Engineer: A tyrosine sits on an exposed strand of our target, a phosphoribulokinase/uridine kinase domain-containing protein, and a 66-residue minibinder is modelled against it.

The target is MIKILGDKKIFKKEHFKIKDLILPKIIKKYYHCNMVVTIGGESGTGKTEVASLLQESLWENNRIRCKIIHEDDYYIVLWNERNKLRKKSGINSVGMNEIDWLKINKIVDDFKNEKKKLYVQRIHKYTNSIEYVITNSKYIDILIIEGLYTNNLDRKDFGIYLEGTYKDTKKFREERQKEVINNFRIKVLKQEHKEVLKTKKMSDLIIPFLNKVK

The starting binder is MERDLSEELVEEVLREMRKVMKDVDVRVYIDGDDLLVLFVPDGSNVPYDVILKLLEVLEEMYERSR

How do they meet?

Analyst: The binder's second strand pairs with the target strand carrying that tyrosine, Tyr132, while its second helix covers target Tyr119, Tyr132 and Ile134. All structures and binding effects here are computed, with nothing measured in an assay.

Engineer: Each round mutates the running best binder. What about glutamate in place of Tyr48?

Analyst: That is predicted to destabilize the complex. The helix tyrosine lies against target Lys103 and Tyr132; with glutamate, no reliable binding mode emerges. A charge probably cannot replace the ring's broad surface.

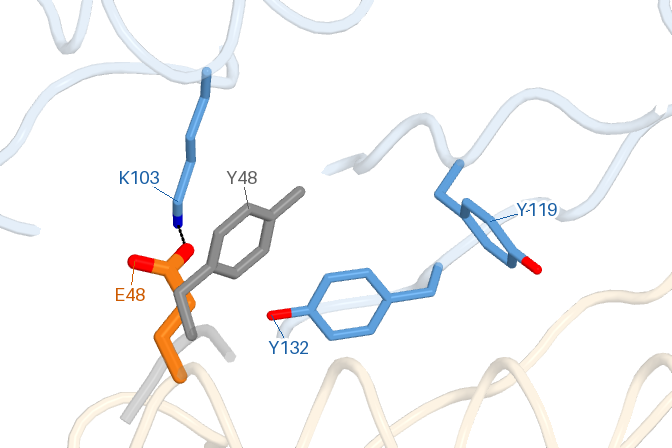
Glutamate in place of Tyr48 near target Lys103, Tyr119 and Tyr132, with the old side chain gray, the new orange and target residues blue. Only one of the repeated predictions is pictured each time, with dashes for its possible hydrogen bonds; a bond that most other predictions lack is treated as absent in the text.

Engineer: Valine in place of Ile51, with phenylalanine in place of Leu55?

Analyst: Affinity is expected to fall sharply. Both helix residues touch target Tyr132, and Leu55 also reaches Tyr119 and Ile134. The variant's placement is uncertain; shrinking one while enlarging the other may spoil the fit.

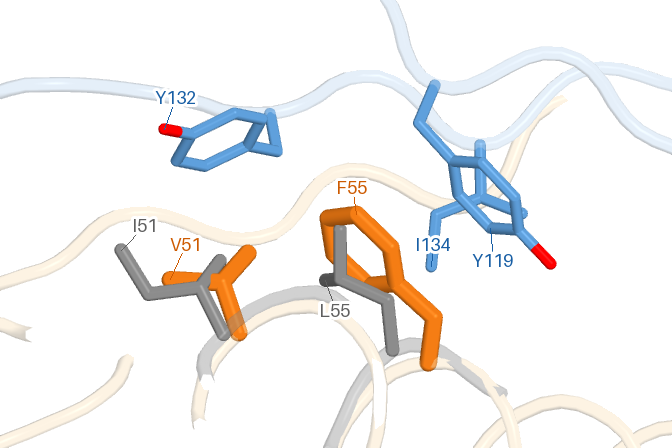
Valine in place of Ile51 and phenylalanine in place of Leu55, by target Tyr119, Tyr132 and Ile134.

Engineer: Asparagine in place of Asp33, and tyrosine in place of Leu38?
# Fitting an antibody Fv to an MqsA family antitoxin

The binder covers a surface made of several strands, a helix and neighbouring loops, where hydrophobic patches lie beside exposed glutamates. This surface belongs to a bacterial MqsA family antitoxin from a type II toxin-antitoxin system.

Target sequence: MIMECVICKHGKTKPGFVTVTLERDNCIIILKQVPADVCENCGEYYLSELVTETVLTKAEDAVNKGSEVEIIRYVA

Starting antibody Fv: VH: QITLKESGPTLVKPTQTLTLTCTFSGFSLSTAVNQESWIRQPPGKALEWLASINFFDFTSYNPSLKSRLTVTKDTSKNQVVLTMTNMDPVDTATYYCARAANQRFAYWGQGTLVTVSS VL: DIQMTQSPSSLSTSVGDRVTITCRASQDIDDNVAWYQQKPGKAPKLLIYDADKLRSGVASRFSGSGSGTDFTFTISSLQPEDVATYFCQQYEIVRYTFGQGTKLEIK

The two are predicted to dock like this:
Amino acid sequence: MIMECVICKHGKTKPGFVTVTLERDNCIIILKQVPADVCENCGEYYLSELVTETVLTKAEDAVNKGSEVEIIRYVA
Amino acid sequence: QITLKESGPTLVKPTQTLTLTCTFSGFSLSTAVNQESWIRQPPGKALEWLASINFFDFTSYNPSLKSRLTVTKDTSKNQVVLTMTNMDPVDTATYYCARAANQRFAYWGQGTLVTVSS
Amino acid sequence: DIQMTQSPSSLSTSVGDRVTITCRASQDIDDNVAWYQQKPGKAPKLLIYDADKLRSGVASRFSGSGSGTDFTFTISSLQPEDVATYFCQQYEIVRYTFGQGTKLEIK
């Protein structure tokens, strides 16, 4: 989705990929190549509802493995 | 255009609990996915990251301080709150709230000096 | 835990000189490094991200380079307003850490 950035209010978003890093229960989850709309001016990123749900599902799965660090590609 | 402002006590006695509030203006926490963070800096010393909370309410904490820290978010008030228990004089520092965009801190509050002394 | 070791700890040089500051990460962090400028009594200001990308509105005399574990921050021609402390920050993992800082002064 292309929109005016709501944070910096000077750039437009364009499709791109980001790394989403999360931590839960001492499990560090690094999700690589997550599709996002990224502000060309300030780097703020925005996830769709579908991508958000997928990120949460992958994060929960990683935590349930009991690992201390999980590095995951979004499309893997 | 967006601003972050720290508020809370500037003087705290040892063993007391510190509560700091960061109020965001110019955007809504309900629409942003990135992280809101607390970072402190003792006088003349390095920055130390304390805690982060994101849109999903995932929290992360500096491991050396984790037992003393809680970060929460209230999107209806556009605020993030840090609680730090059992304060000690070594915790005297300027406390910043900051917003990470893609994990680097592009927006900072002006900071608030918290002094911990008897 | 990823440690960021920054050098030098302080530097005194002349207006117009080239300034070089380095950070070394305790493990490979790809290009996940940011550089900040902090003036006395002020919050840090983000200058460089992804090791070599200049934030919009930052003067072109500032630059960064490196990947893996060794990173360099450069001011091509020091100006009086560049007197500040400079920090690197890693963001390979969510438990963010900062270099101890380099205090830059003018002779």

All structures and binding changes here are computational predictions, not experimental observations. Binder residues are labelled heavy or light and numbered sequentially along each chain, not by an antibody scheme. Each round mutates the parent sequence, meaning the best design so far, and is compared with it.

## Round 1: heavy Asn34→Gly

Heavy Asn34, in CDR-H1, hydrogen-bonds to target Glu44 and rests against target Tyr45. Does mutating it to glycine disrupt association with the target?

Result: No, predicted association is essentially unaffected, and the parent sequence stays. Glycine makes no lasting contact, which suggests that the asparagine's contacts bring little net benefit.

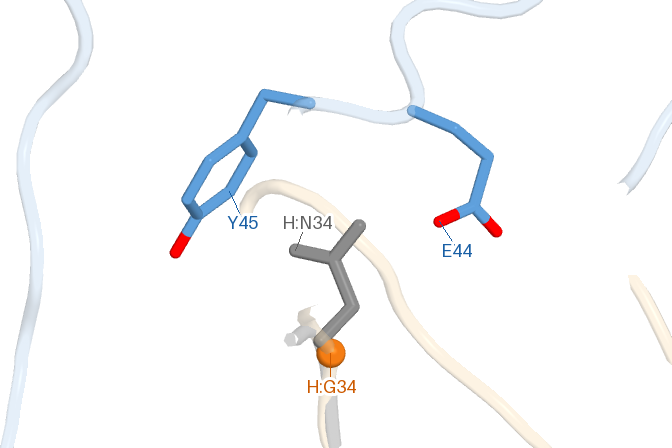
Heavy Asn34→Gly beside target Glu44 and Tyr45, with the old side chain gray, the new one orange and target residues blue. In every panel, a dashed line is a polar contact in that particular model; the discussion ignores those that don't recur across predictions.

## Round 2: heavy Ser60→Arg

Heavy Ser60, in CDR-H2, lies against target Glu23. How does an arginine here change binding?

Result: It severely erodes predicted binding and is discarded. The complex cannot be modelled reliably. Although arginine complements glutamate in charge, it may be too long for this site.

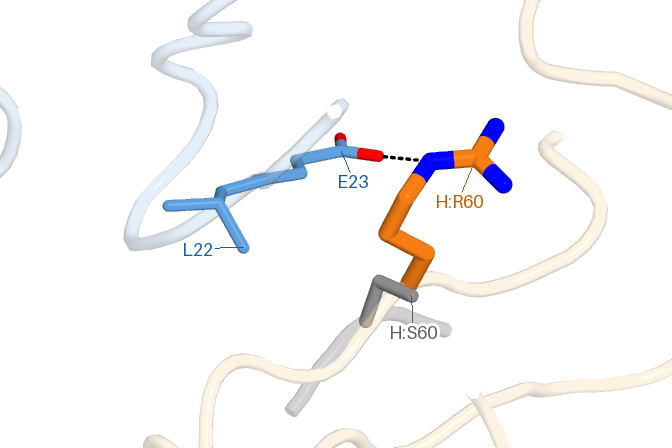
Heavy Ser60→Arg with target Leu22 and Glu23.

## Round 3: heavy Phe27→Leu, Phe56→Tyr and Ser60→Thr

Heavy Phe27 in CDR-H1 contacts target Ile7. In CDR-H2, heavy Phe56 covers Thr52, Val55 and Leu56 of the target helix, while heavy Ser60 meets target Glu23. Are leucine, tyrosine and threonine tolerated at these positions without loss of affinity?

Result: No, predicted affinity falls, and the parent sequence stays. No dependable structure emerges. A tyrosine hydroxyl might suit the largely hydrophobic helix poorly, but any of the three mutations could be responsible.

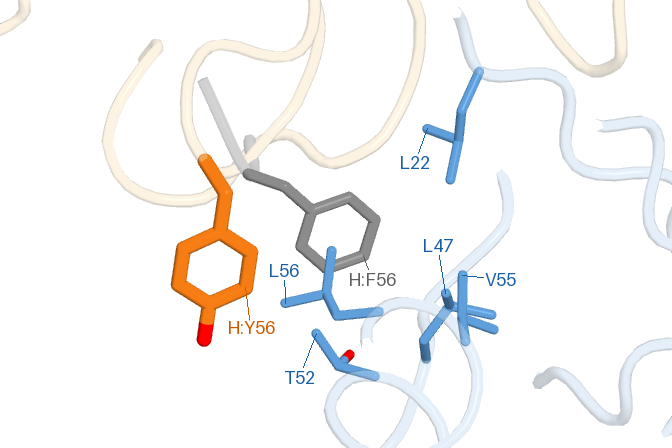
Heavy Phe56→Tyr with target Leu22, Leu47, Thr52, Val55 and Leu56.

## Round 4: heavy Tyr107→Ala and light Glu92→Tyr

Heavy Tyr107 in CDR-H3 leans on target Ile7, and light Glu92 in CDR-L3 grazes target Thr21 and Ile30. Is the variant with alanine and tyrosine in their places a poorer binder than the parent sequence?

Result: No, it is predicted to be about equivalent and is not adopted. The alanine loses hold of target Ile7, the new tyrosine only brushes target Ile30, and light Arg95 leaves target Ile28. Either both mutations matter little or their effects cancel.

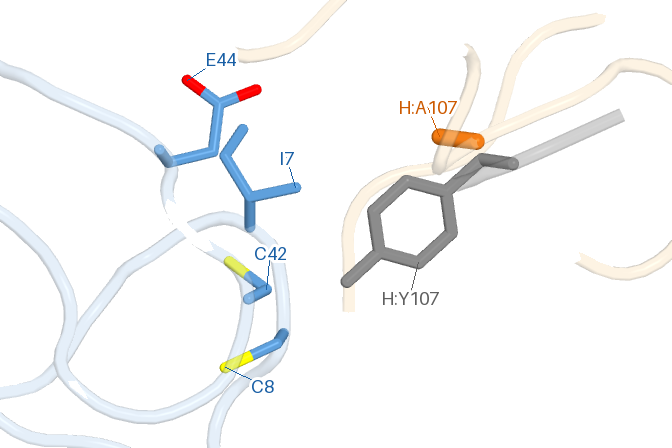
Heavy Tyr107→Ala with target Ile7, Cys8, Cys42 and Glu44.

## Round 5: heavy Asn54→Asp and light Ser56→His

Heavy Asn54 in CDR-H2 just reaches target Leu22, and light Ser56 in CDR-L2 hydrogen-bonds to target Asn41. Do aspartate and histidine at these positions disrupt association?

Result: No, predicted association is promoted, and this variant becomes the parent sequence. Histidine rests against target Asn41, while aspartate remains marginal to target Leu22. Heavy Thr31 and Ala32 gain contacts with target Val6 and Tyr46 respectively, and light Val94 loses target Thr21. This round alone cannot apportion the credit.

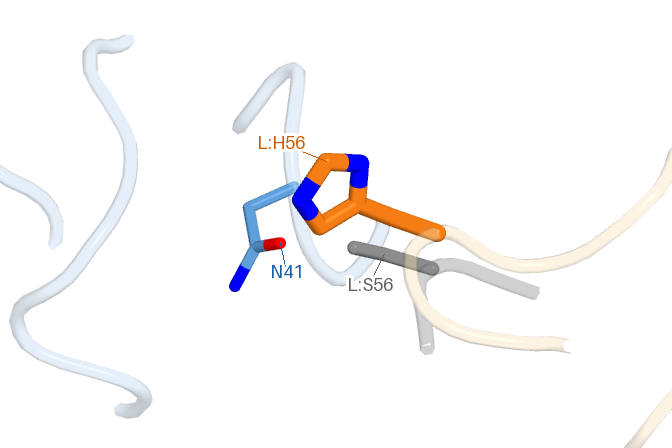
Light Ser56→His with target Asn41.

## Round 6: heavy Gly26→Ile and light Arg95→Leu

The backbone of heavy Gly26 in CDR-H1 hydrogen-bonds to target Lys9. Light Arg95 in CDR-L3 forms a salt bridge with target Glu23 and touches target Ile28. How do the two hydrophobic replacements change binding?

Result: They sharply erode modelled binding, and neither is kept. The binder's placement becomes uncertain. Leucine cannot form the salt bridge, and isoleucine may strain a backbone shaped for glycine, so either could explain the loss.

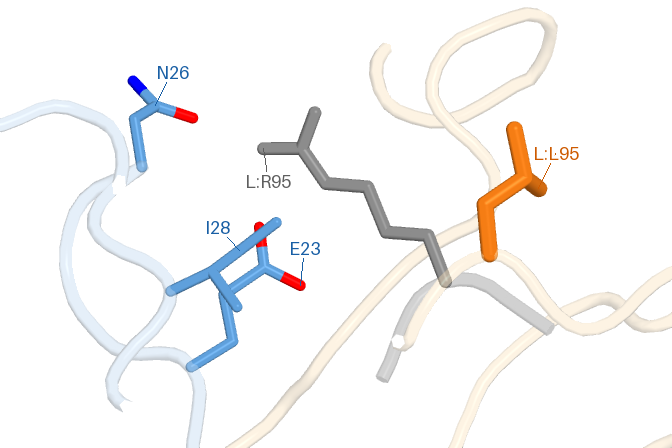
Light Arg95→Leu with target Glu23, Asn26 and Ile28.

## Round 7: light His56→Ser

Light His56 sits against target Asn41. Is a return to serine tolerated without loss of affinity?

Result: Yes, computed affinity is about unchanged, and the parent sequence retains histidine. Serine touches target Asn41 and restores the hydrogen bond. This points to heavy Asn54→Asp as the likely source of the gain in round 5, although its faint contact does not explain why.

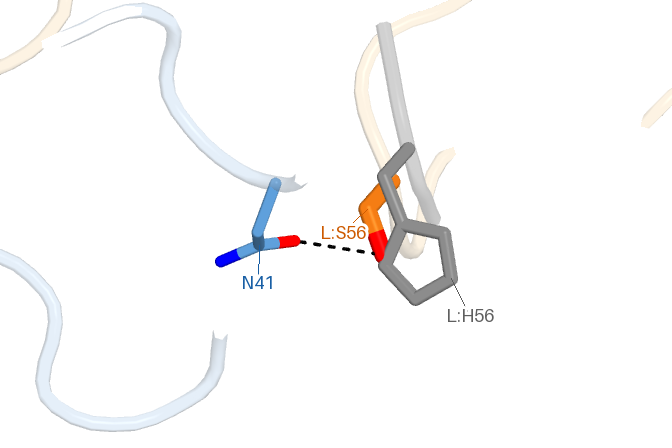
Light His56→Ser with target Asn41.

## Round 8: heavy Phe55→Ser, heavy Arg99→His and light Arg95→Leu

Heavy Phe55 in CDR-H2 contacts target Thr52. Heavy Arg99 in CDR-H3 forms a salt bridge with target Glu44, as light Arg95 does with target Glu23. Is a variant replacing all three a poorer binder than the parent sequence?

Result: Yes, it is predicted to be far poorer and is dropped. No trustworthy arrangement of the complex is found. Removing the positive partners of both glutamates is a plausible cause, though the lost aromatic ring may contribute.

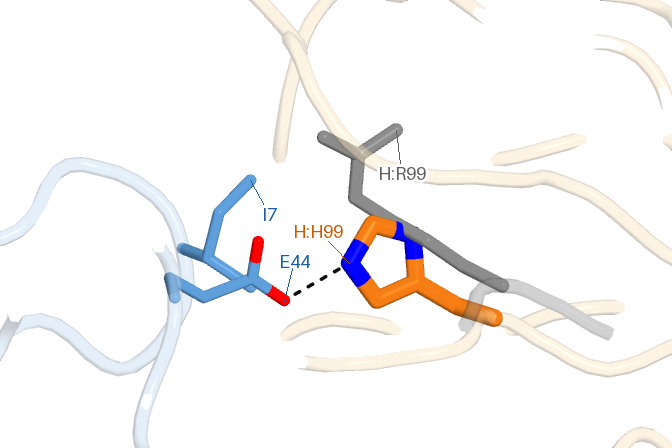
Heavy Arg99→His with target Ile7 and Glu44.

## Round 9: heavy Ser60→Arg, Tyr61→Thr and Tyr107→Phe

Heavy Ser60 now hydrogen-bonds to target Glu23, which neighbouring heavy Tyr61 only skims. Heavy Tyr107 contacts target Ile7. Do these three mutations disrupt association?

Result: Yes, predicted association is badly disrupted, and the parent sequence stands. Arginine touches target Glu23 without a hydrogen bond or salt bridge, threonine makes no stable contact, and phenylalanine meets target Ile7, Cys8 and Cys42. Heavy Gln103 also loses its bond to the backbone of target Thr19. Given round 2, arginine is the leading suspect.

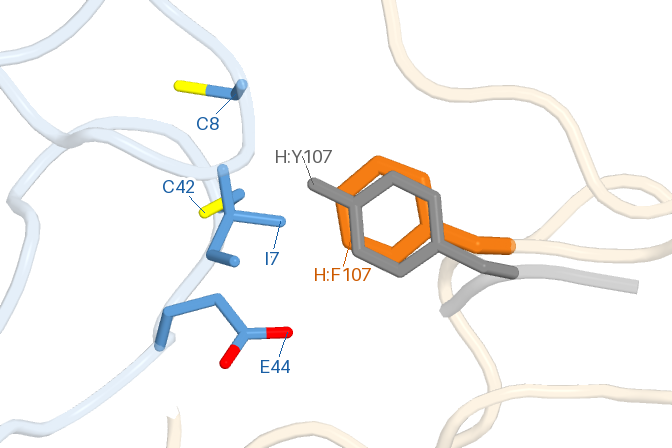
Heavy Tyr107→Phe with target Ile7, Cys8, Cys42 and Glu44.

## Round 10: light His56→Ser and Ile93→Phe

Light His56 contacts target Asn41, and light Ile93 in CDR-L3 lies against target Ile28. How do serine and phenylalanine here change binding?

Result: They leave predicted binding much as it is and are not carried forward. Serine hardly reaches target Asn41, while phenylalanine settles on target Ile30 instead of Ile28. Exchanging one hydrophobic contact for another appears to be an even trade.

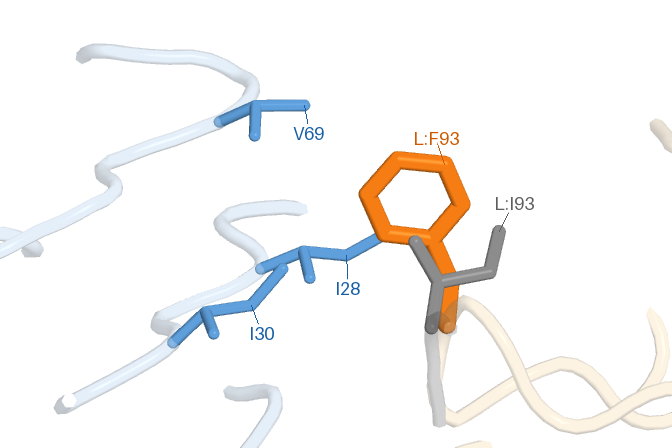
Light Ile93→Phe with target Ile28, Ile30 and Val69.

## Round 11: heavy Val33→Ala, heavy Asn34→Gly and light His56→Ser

---

§ **EXERCISE DESCRIPTION**
Using only the entries above, output the line with "## Round 8: heavy", the line with "Result: Yes, it", and all lines between them, exactly as they stand.

§ **OUTPUT OF THE TASK**
## Round 8: heavy Phe55→Ser, heavy Arg99→His and light Arg95→Leu

Heavy Phe55 in CDR-H2 contacts target Thr52. Heavy Arg99 in CDR-H3 forms a salt bridge with target Glu44, as light Arg95 does with target Glu23. Is a variant replacing all three a poorer binder than the parent sequence?

Result: Yes, it is predicted to be far poorer and is dropped. No trustworthy arrangement of the complex is found. Removing the positive partners of both glutamates is a plausible cause, though the lost aromatic ring may contribute.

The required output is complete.